Today, I want to write about something positive, a new breed of
small-business owners who have sacrificed lucrative careers in
order to launch socially conscious ventures.
Meet Ivan Mulder, a Toronto resident who for more than seven years
lived on the streets or in shelters. Today, the 25-year-old has
a job as a bike courier and his own one-bedroom apartment. He
doesn’t drink or do drugs anymore.
“I’ve
learned responsibility and how to manage my money. I now put it
towards things that really matter,” he said in a recent
Globe and Mail article.
So, how did this come about? According to David Bornstein, author
of How to Change the Word: Social Entrepreneurs and the Power
of New Ideas, there is a growing breed of socially responsible
entrepreneurs.
Richard Durham is one. He gave up a well-paying job in order to
start the social enterprise Turnaround Couriers, which maintains
the typical elements of a business but focuses on social change
rather than profits. In 2002 Durham started his company by hiring
street kids. Since then, 70 kids have been employed to service
a variety of businesses, including the Royal Bank.

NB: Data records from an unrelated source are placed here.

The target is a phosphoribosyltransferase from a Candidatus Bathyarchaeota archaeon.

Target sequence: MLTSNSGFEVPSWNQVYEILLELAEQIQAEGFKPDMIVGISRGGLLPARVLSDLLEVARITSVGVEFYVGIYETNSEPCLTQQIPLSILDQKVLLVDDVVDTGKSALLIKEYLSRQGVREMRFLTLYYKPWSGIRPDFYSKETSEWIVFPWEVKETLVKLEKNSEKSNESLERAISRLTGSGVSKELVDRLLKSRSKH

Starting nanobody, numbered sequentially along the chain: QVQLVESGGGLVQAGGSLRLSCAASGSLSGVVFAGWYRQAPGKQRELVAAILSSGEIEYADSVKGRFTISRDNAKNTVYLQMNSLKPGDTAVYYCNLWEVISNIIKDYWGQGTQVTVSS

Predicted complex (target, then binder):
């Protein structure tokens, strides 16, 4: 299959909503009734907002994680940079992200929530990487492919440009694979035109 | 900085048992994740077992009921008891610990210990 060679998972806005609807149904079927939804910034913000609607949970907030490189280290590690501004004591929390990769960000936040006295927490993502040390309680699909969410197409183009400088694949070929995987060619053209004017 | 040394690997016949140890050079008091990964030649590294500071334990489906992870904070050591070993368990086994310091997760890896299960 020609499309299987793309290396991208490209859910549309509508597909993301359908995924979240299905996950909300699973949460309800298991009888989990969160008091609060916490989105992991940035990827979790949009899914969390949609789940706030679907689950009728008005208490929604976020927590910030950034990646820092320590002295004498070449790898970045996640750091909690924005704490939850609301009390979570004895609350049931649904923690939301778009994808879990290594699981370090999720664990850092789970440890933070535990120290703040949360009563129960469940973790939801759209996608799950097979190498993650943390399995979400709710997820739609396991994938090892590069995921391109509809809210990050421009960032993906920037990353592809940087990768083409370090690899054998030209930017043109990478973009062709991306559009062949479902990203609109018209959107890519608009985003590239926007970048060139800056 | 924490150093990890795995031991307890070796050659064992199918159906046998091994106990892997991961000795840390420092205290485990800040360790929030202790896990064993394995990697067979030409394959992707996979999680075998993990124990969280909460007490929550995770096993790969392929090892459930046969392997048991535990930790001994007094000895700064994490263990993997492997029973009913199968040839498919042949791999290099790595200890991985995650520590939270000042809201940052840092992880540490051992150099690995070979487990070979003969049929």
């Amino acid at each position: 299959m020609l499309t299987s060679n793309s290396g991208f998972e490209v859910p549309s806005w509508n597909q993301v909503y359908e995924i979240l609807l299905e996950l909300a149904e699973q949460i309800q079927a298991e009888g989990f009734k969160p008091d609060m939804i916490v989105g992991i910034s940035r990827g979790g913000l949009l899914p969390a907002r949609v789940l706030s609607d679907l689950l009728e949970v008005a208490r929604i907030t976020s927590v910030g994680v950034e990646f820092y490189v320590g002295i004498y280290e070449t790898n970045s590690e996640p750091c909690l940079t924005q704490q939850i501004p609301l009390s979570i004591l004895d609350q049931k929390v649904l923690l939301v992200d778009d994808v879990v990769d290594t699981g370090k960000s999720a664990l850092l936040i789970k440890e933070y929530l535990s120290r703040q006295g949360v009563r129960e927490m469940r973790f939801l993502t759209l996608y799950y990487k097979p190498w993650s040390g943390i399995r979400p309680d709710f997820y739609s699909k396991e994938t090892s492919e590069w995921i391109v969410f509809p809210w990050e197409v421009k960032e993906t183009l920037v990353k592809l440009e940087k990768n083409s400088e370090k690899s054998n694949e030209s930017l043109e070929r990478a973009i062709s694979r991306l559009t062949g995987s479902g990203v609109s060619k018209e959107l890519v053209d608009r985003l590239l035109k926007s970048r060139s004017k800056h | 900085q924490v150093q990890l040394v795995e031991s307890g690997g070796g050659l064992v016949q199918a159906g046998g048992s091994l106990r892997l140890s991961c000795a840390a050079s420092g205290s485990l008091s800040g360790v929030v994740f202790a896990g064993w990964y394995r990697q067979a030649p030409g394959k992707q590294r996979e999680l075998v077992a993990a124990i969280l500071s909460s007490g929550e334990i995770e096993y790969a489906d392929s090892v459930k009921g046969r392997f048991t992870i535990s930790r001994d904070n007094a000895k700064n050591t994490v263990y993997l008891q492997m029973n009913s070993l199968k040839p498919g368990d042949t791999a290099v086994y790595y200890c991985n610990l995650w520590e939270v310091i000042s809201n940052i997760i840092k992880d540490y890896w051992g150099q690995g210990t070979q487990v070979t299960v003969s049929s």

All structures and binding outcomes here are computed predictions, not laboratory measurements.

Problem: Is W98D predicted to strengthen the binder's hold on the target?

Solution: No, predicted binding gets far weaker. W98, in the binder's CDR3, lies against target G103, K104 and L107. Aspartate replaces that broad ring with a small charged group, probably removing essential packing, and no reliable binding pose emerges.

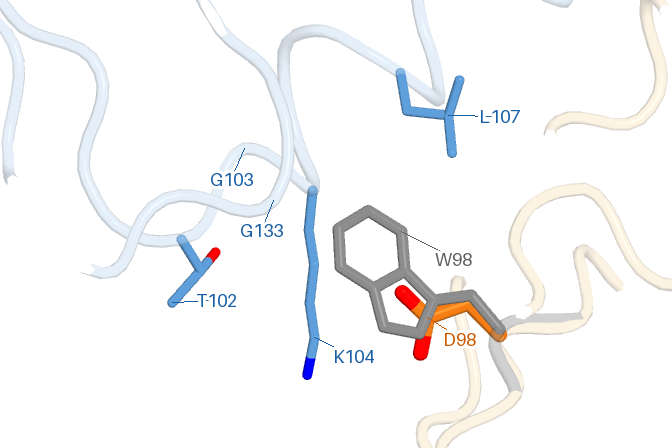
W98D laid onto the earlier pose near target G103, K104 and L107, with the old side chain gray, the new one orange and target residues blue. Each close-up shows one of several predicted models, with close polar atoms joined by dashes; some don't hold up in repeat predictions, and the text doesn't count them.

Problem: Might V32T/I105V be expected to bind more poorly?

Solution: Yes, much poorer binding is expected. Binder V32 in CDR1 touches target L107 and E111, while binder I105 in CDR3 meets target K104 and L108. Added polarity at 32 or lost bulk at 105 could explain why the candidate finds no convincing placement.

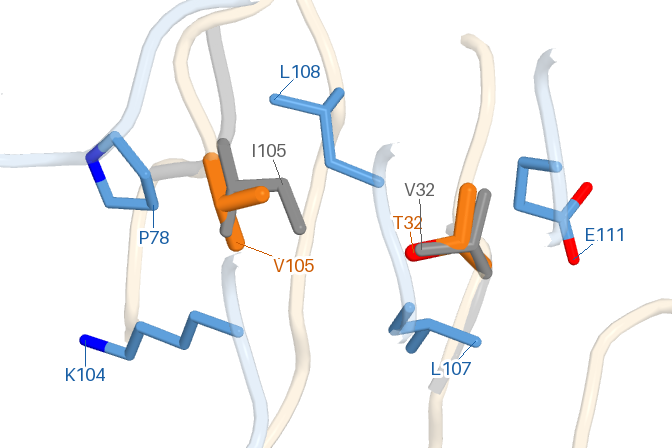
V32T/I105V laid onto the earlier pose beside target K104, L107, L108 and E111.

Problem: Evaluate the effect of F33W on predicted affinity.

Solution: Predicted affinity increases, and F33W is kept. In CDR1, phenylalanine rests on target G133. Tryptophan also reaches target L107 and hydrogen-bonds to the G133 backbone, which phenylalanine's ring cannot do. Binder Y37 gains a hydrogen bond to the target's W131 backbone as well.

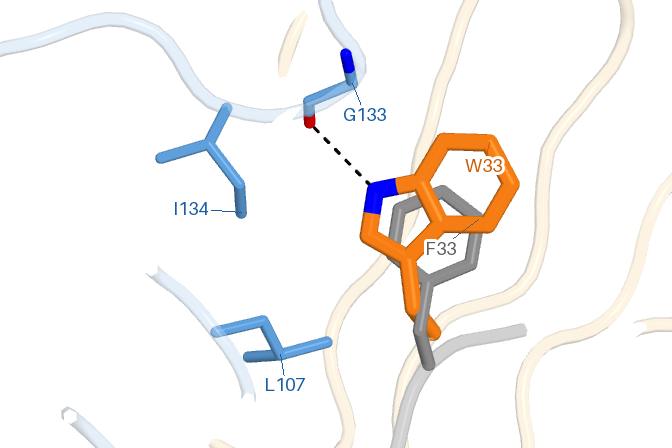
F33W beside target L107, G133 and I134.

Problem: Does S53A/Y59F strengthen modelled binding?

Nicole Rycroft became a social entrepreneur in 1999 with the establishment
of Markets Initiative. This business preserves ancient and endangered
forests by helping Canadian companies switch from traditional
paper products to environmentally sound alternatives. Since 1999
she has had a positive effect on 72 magazines and 88 book publishers,
including the ones who publish the Harry Potter series.
“It
was just incredible to me that magazines and newspapers were the
destiny of an 800-year-old tree. I felt compelled to spend more
of my life energy working to create change,” she said in
the Globe.
In order to be successful, both Mulder and Rycroft depend on strong
business skills and a good understanding of the marketplace, as
well as additional resources such as Social Capital Partners,
a Toronto-based company that provides investment capital and supervisory
support to social entrepreneurs. Without such elements these entrepreneurs
will fail, because an idea itself is not good enough.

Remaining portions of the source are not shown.